Based on these numbers, Minecraft seems to be the very poster child of feature creep in videogames. With everything that has been added over the years, both before and after its official “release,” surely Minecraft must, at this point, be sprawling and unfocused. Surely, as historically important as the game is, reaching unprecedented levels of ubiquity among children worldwide, it has no place being listed under the category of elegance.
And yet … listen. Do you hear that?
That’s the tap tap tap of a pickaxe against a stone block. It’s not a harsh sound. It is a soothing sound, like someone patting a pillow made of soft clay. Five taps, and the block bursts. Such a perfectly paced little loop of tension and reward. And then you upgrade from a wooden pickaxe to a stone pickaxe, and the time to break the stone is shorter. And then you upgrade to a metal pickaxe. And then a diamond one. Each time, the number of taps required to break the stone grows smaller. But it’s always the same taps, the same soothing sound, lulling you into the same Zen-like state of conversation.
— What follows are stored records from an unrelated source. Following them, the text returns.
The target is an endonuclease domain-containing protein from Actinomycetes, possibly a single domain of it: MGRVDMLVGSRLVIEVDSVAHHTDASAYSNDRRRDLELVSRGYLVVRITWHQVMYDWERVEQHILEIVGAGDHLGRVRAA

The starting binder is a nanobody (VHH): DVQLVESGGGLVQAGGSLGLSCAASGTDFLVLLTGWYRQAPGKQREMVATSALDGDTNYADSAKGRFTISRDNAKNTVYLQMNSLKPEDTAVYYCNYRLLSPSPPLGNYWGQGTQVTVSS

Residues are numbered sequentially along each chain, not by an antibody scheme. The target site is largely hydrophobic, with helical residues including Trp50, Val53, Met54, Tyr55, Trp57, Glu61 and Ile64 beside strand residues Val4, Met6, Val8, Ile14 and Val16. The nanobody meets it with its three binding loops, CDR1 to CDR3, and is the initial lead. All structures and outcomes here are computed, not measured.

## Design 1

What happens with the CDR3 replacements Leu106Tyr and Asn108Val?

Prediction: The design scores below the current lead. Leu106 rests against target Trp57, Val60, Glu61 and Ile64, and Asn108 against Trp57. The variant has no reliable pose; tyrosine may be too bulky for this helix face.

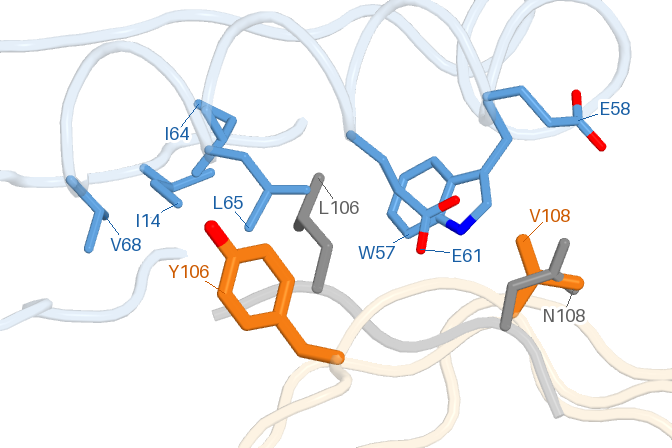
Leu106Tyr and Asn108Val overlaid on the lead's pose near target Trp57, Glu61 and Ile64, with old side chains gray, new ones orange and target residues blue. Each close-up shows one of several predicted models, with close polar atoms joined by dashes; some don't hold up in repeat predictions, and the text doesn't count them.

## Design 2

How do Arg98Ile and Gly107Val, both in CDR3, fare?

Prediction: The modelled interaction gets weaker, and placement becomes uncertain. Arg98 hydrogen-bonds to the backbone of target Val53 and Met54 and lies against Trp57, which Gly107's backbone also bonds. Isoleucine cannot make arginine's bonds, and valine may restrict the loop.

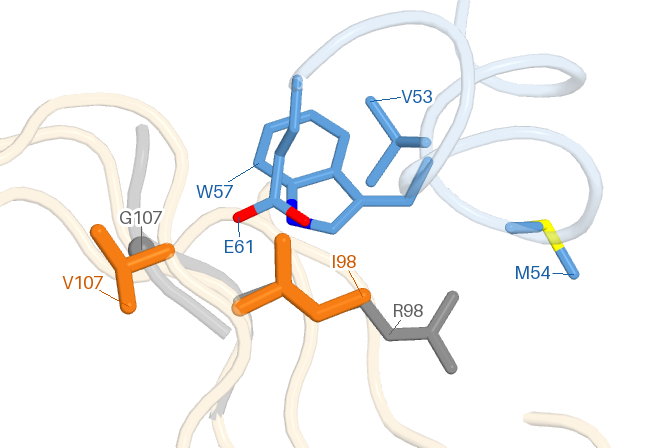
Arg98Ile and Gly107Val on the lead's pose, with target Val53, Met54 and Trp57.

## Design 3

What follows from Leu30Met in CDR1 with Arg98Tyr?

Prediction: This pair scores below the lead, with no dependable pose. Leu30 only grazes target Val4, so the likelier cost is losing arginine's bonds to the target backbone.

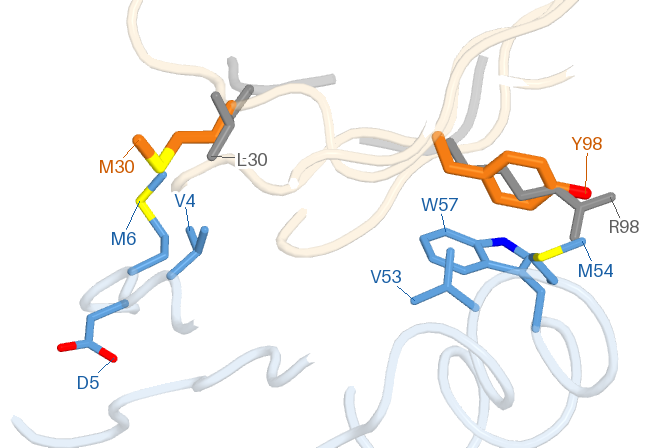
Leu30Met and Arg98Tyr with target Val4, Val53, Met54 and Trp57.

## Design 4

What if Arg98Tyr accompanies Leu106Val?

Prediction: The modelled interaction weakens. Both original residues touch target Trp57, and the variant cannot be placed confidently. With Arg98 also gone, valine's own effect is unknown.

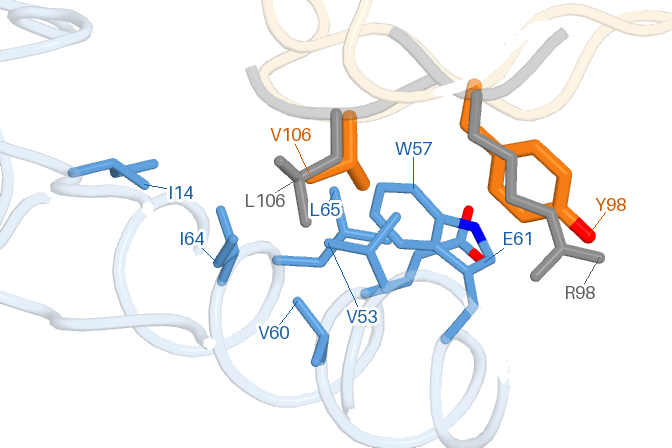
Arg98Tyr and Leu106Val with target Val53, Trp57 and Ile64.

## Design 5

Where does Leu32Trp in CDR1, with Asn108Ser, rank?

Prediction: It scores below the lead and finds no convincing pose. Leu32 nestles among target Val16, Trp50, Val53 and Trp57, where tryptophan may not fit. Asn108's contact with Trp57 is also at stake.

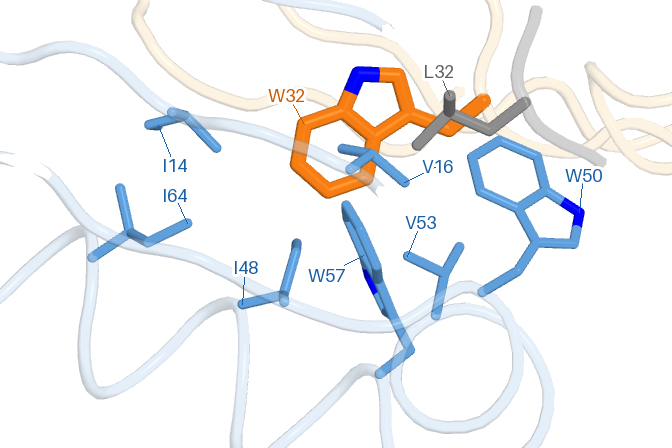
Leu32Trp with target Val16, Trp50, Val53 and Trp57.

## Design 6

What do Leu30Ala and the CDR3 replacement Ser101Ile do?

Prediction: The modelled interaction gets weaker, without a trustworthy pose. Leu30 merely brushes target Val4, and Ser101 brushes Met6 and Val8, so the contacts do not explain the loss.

Those are the cold synth tones of Daniel Rosenfield’s score. Wispy and reverberating, it sounds like it’s coming from somewhere far away, and yet every time you hear it, you feel more at home. Ah, there it is again. Marking the hours of the day, a non-diegetic grandfather clock. Time to pack things in. The sun is going down. Lost myself in the work a little, there.
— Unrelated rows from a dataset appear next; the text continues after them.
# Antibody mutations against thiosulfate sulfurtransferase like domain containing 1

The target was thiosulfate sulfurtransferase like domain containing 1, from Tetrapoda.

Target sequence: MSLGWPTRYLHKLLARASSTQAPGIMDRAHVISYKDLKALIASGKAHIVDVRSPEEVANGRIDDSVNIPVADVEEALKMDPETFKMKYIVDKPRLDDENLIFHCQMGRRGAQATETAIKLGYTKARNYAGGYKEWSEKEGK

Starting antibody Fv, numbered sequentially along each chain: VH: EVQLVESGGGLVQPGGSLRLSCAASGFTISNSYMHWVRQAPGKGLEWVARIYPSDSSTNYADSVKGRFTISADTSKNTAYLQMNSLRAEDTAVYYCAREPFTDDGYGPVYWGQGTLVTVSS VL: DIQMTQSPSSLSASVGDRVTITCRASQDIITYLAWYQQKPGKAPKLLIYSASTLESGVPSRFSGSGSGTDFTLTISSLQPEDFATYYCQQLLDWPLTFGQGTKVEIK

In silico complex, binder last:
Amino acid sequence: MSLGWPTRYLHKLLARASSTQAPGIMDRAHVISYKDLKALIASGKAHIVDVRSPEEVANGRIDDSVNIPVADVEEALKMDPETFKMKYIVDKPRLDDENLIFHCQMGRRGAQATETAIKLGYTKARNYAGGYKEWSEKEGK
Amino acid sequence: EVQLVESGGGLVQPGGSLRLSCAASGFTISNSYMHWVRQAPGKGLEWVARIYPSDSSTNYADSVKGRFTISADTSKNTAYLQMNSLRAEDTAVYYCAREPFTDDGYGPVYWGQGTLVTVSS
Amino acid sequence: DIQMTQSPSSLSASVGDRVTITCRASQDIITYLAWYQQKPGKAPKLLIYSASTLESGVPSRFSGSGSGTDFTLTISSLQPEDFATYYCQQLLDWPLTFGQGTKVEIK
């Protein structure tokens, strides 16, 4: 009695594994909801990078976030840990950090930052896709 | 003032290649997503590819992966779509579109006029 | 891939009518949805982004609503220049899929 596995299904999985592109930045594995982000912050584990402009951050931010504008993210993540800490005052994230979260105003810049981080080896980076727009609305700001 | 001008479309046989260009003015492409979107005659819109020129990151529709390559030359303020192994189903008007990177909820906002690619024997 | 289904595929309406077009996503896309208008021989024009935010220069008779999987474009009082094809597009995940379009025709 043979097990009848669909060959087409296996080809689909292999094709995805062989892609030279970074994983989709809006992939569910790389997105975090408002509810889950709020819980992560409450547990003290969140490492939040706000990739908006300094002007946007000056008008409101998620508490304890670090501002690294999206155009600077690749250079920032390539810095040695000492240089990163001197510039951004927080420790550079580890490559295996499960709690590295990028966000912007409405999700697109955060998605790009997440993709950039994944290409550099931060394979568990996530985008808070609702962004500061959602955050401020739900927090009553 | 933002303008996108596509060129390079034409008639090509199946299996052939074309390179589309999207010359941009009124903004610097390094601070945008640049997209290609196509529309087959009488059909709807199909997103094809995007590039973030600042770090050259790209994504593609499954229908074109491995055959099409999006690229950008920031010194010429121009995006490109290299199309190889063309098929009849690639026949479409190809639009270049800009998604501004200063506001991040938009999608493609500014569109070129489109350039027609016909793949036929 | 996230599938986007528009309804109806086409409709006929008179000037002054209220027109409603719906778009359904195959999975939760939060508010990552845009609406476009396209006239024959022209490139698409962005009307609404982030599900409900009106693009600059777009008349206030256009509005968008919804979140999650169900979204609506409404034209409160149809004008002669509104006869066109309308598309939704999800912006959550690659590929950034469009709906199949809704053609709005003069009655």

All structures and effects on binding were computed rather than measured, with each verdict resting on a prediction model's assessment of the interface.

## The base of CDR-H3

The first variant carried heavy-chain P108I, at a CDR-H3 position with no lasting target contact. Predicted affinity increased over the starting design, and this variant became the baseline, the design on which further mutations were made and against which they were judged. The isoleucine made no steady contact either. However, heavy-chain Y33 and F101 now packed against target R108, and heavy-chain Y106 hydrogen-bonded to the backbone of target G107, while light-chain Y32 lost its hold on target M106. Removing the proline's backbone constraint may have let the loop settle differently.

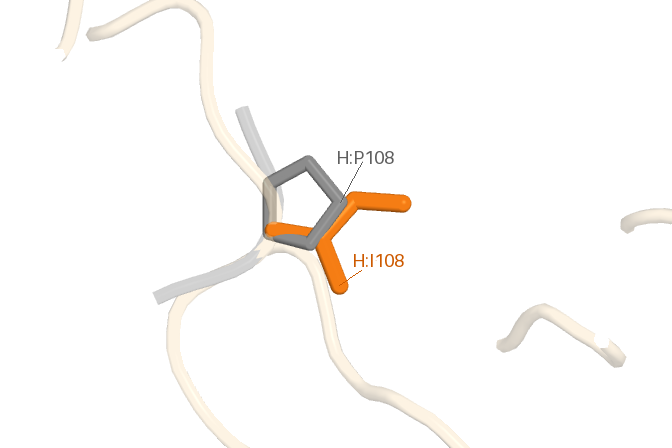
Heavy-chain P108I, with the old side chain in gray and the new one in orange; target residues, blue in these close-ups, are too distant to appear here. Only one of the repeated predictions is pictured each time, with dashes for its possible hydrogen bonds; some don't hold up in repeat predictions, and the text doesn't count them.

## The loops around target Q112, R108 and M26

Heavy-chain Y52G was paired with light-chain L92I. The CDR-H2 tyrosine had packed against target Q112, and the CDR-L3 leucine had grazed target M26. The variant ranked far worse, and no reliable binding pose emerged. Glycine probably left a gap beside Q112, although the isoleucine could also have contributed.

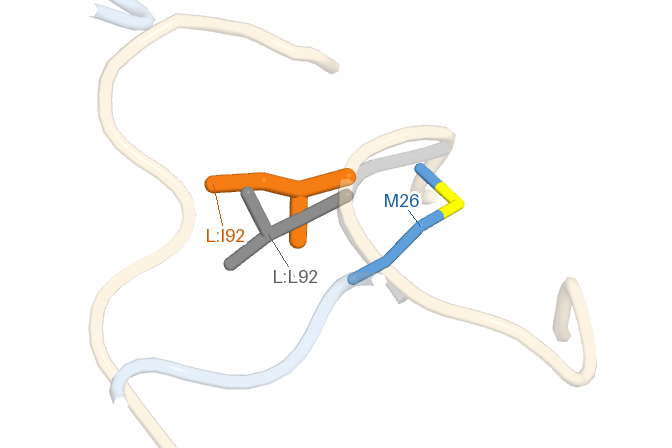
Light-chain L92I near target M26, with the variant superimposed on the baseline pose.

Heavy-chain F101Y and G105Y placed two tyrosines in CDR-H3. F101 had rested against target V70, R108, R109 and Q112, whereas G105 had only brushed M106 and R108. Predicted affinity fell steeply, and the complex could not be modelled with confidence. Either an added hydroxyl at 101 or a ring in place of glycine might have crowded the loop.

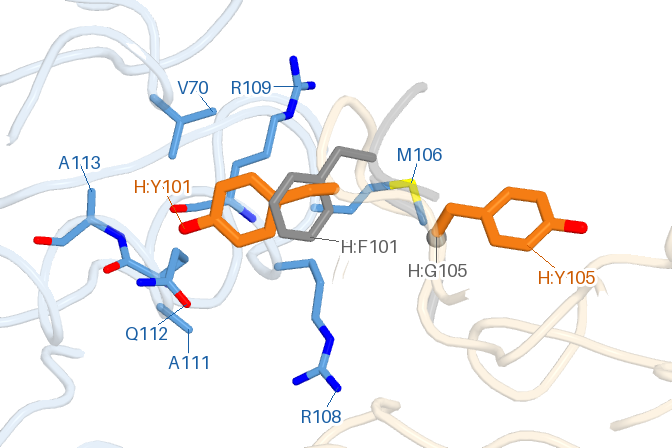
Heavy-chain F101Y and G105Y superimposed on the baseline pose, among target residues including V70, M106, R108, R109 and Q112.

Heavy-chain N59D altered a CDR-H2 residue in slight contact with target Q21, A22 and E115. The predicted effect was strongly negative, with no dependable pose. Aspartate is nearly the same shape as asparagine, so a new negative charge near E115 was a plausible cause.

That is the bleating of sheep on the surface. I have foolishly gotten lost in the inky darkness of a cave without a set of torches. For a few minutes, I was terrified. But now, I hear them: the old, familiar animal sounds. My re-entrance into the world is nigh. All I have to do is break a few more blocks, following the sound of those pastoral creatures …
I won’t deny that feature creep has infected Minecraft over the years. It cannot be the lean, chiseled slice of perfection that it once was. But there is no taking away that core: the minimalist visual design, the careful audio feedback, the haunting score. Minecraft just feels good to play. I suspect it always will.